[Stored data]
#####

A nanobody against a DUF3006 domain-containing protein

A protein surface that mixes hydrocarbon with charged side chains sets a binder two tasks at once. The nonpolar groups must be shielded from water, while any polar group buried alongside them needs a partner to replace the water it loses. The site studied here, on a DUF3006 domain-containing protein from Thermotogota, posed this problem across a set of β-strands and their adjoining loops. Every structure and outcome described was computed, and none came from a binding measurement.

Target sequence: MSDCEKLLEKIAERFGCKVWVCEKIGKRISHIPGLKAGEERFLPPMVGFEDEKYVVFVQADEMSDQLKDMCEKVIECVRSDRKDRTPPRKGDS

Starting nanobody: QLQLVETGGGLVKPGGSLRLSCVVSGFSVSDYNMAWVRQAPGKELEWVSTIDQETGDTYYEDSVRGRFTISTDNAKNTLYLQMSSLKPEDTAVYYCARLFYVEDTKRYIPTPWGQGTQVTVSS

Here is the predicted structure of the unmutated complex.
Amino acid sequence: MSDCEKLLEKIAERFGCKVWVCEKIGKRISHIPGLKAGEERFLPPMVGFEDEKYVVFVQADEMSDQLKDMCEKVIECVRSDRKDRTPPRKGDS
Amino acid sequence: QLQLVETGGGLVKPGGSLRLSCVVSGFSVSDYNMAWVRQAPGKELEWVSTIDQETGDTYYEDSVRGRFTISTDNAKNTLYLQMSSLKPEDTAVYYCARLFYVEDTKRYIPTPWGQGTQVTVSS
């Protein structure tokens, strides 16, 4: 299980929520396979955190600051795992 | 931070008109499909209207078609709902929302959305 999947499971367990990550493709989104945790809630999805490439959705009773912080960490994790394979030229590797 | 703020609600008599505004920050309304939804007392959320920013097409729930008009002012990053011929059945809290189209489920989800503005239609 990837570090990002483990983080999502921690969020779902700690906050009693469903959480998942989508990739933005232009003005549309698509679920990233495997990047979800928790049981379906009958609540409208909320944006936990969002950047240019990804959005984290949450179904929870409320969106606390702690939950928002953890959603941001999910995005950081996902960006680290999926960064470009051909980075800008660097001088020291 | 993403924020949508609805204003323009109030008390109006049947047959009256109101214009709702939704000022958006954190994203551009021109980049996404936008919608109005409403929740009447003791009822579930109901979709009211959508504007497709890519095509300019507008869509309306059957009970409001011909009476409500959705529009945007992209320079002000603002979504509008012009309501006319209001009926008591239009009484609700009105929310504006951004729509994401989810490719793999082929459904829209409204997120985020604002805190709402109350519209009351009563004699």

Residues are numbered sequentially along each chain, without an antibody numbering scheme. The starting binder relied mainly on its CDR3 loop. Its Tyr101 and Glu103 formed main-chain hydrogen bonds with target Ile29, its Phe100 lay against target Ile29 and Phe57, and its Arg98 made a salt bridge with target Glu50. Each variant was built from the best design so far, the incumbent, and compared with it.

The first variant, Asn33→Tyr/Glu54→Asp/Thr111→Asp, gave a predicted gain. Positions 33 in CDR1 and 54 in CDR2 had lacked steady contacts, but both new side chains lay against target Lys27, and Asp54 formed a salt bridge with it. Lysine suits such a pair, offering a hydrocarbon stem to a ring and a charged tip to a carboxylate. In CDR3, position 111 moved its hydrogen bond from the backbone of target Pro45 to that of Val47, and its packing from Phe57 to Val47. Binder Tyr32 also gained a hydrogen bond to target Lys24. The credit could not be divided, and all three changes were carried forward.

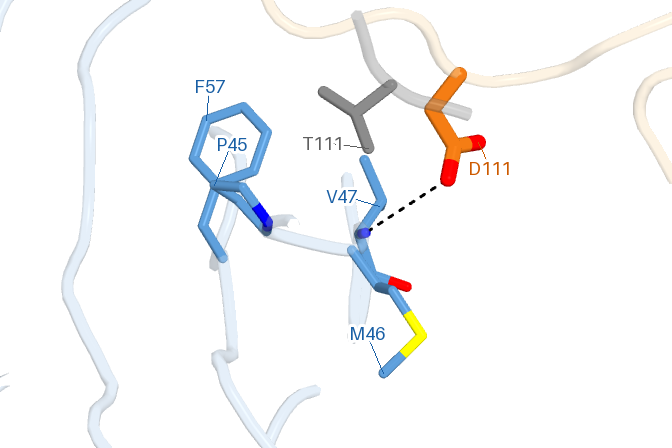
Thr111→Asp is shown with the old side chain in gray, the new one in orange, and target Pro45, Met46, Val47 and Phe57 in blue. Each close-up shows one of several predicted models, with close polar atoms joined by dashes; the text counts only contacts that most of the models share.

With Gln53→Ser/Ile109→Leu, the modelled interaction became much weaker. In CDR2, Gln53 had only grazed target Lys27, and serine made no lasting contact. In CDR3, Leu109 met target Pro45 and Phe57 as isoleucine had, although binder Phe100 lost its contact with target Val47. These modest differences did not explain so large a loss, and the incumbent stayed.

#####

▸ About this exercise: Check all the records above and select each line where the string "acid" is found.

▸ Response:
Amino acid sequence: MSDCEKLLEKIAERFGCKVWVCEKIGKRISHIPGLKAGEERFLPPMVGFEDEKYVVFVQADEMSDQLKDMCEKVIECVRSDRKDRTPPRKGDS
Amino acid sequence: QLQLVETGGGLVKPGGSLRLSCVVSGFSVSDYNMAWVRQAPGKELEWVSTIDQETGDTYYEDSVRGRFTISTDNAKNTLYLQMSSLKPEDTAVYYCARLFYVEDTKRYIPTPWGQGTQVTVSS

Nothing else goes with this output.